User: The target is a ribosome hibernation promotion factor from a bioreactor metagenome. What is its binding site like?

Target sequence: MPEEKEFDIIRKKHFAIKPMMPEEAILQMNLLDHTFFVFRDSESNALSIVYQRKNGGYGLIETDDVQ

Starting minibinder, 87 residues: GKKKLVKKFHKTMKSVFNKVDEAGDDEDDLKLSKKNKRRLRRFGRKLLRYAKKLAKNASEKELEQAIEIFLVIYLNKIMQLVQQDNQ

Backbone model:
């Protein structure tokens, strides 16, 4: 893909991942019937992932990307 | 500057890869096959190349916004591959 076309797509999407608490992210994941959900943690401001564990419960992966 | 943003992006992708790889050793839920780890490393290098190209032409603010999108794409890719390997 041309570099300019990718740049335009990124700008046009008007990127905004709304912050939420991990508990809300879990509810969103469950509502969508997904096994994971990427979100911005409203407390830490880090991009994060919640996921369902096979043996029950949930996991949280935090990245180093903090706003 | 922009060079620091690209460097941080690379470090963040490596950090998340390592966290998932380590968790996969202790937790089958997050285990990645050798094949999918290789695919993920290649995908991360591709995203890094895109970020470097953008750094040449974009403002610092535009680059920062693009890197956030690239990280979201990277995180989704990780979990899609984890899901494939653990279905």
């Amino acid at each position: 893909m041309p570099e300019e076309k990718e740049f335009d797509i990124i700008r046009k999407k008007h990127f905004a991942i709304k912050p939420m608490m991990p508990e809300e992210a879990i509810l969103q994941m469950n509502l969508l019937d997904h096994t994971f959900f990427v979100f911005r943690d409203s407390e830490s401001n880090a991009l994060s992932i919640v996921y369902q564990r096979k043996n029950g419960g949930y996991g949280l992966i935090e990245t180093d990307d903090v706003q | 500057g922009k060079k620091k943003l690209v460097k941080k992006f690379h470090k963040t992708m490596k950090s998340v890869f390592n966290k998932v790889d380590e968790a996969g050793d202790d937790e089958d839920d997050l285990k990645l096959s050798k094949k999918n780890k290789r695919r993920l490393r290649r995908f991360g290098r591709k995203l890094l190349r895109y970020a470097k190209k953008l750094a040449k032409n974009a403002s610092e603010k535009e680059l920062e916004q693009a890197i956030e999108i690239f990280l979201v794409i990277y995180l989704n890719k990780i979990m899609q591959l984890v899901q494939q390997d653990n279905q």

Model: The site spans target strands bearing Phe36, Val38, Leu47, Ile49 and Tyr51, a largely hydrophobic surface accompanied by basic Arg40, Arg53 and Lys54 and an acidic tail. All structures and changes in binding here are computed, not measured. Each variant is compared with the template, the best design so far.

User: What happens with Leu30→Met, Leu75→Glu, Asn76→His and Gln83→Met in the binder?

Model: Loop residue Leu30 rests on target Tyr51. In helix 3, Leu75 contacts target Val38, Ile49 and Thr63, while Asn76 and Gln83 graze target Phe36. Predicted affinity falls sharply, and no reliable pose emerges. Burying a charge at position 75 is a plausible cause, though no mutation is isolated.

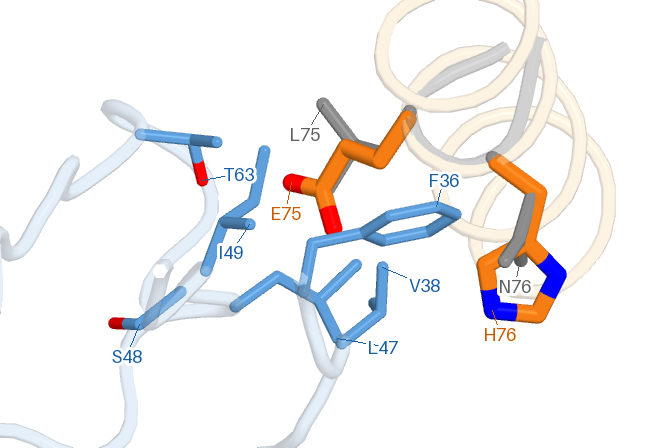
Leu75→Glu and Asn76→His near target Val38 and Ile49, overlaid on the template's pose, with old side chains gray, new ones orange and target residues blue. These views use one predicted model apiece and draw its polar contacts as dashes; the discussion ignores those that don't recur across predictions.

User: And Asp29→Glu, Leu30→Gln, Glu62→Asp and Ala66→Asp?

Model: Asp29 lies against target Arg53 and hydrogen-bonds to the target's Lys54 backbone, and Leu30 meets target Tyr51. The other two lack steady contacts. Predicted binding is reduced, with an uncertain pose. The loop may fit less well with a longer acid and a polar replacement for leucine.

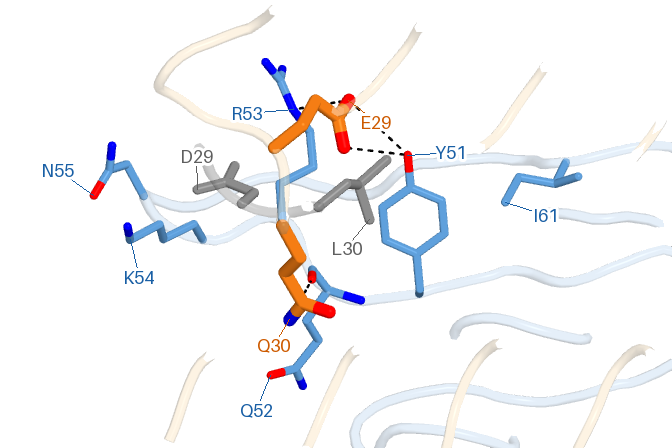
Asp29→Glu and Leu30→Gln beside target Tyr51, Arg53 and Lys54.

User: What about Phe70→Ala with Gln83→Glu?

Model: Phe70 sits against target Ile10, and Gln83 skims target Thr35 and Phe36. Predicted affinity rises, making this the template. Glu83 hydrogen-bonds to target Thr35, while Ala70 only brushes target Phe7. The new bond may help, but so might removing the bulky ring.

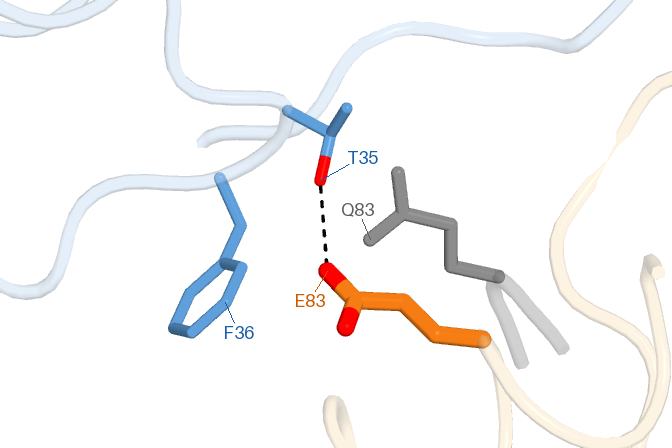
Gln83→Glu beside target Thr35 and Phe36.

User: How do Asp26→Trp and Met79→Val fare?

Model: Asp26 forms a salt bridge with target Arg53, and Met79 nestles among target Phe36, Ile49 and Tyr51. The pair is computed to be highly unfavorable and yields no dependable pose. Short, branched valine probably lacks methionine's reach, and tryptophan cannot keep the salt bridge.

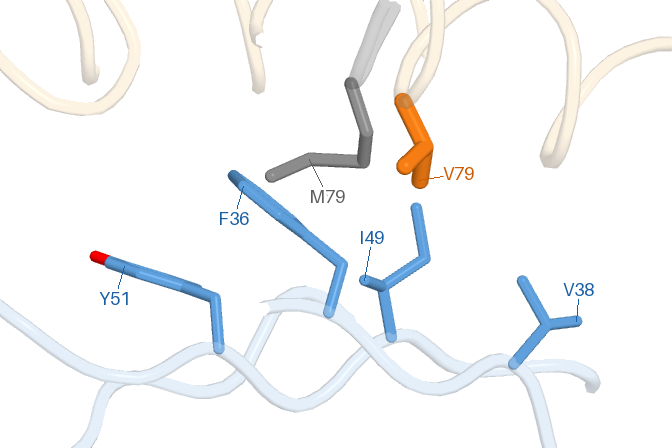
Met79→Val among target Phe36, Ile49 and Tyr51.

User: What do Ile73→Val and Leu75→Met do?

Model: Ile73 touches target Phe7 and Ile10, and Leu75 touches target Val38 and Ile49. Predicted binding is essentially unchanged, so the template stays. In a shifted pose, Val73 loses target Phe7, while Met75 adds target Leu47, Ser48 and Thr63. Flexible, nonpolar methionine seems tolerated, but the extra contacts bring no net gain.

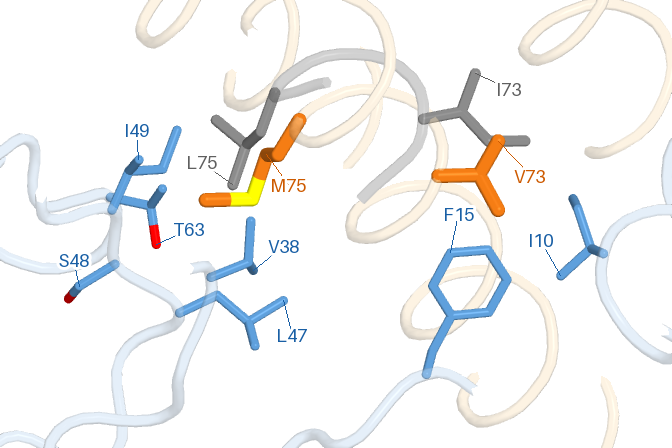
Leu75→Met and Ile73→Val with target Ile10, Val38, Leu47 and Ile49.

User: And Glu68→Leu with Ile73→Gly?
————
**Task:** Nothing but the records, copied exactly and stripped of pictures, should be returned.

**Response for this exercise:**
User: The target is a ribosome hibernation promotion factor from a bioreactor metagenome. What is its binding site like?

Target sequence: MPEEKEFDIIRKKHFAIKPMMPEEAILQMNLLDHTFFVFRDSESNALSIVYQRKNGGYGLIETDDVQ

Starting minibinder, 87 residues: GKKKLVKKFHKTMKSVFNKVDEAGDDEDDLKLSKKNKRRLRRFGRKLLRYAKKLAKNASEKELEQAIEIFLVIYLNKIMQLVQQDNQ

Backbone model:
């Protein structure tokens, strides 16, 4: 893909991942019937992932990307 | 500057890869096959190349916004591959 076309797509999407608490992210994941959900943690401001564990419960992966 | 943003992006992708790889050793839920780890490393290098190209032409603010999108794409890719390997 041309570099300019990718740049335009990124700008046009008007990127905004709304912050939420991990508990809300879990509810969103469950509502969508997904096994994971990427979100911005409203407390830490880090991009994060919640996921369902096979043996029950949930996991949280935090990245180093903090706003 | 922009060079620091690209460097941080690379470090963040490596950090998340390592966290998932380590968790996969202790937790089958997050285990990645050798094949999918290789695919993920290649995908991360591709995203890094895109970020470097953008750094040449974009403002610092535009680059920062693009890197956030690239990280979201990277995180989704990780979990899609984890899901494939653990279905």
């Amino acid at each position: 893909m041309p570099e300019e076309k990718e740049f335009d797509i990124i700008r046009k999407k008007h990127f905004a991942i709304k912050p939420m608490m991990p508990e809300e992210a879990i509810l969103q994941m469950n509502l969508l019937d997904h096994t994971f959900f990427v979100f911005r943690d409203s407390e830490s401001n880090a991009l994060s992932i919640v996921y369902q564990r096979k043996n029950g419960g949930y996991g949280l992966i935090e990245t180093d990307d903090v706003q | 500057g922009k060079k620091k943003l690209v460097k941080k992006f690379h470090k963040t992708m490596k950090s998340v890869f390592n966290k998932v790889d380590e968790a996969g050793d202790d937790e089958d839920d997050l285990k990645l096959s050798k094949k999918n780890k290789r695919r993920l490393r290649r995908f991360g290098r591709k995203l890094l190349r895109y970020a470097k190209k953008l750094a040449k032409n974009a403002s610092e603010k535009e680059l920062e916004q693009a890197i956030e999108i690239f990280l979201v794409i990277y995180l989704n890719k990780i979990m899609q591959l984890v899901q494939q390997d653990n279905q």

Model: The site spans target strands bearing Phe36, Val38, Leu47, Ile49 and Tyr51, a largely hydrophobic surface accompanied by basic Arg40, Arg53 and Lys54 and an acidic tail. All structures and changes in binding here are computed, not measured. Each variant is compared with the template, the best design so far.

User: What happens with Leu30→Met, Leu75→Glu, Asn76→His and Gln83→Met in the binder?

Model: Loop residue Leu30 rests on target Tyr51. In helix 3, Leu75 contacts target Val38, Ile49 and Thr63, while Asn76 and Gln83 graze target Phe36. Predicted affinity falls sharply, and no reliable pose emerges. Burying a charge at position 75 is a plausible cause, though no mutation is isolated.

Leu75→Glu and Asn76→His near target Val38 and Ile49, overlaid on the template's pose, with old side chains gray, new ones orange and target residues blue. These views use one predicted model apiece and draw its polar contacts as dashes; the discussion ignores those that don't recur across predictions.

User: And Asp29→Glu, Leu30→Gln, Glu62→Asp and Ala66→Asp?

Model: Asp29 lies against target Arg53 and hydrogen-bonds to the target's Lys54 backbone, and Leu30 meets target Tyr51. The other two lack steady contacts. Predicted binding is reduced, with an uncertain pose. The loop may fit less well with a longer acid and a polar replacement for leucine.

Asp29→Glu and Leu30→Gln beside target Tyr51, Arg53 and Lys54.

User: What about Phe70→Ala with Gln83→Glu?

Model: Phe70 sits against target Ile10, and Gln83 skims target Thr35 and Phe36. Predicted affinity rises, making this the template. Glu83 hydrogen-bonds to target Thr35, while Ala70 only brushes target Phe7. The new bond may help, but so might removing the bulky ring.

Gln83→Glu beside target Thr35 and Phe36.

User: How do Asp26→Trp and Met79→Val fare?

Model: Asp26 forms a salt bridge with target Arg53, and Met79 nestles among target Phe36, Ile49 and Tyr51. The pair is computed to be highly unfavorable and yields no dependable pose. Short, branched valine probably lacks methionine's reach, and tryptophan cannot keep the salt bridge.

Met79→Val among target Phe36, Ile49 and Tyr51.

User: What do Ile73→Val and Leu75→Met do?

Model: Ile73 touches target Phe7 and Ile10, and Leu75 touches target Val38 and Ile49. Predicted binding is essentially unchanged, so the template stays. In a shifted pose, Val73 loses target Phe7, while Met75 adds target Leu47, Ser48 and Thr63. Flexible, nonpolar methionine seems tolerated, but the extra contacts bring no net gain.

Leu75→Met and Ile73→Val with target Ile10, Val38, Leu47 and Ile49.

User: And Glu68→Leu with Ile73→Gly?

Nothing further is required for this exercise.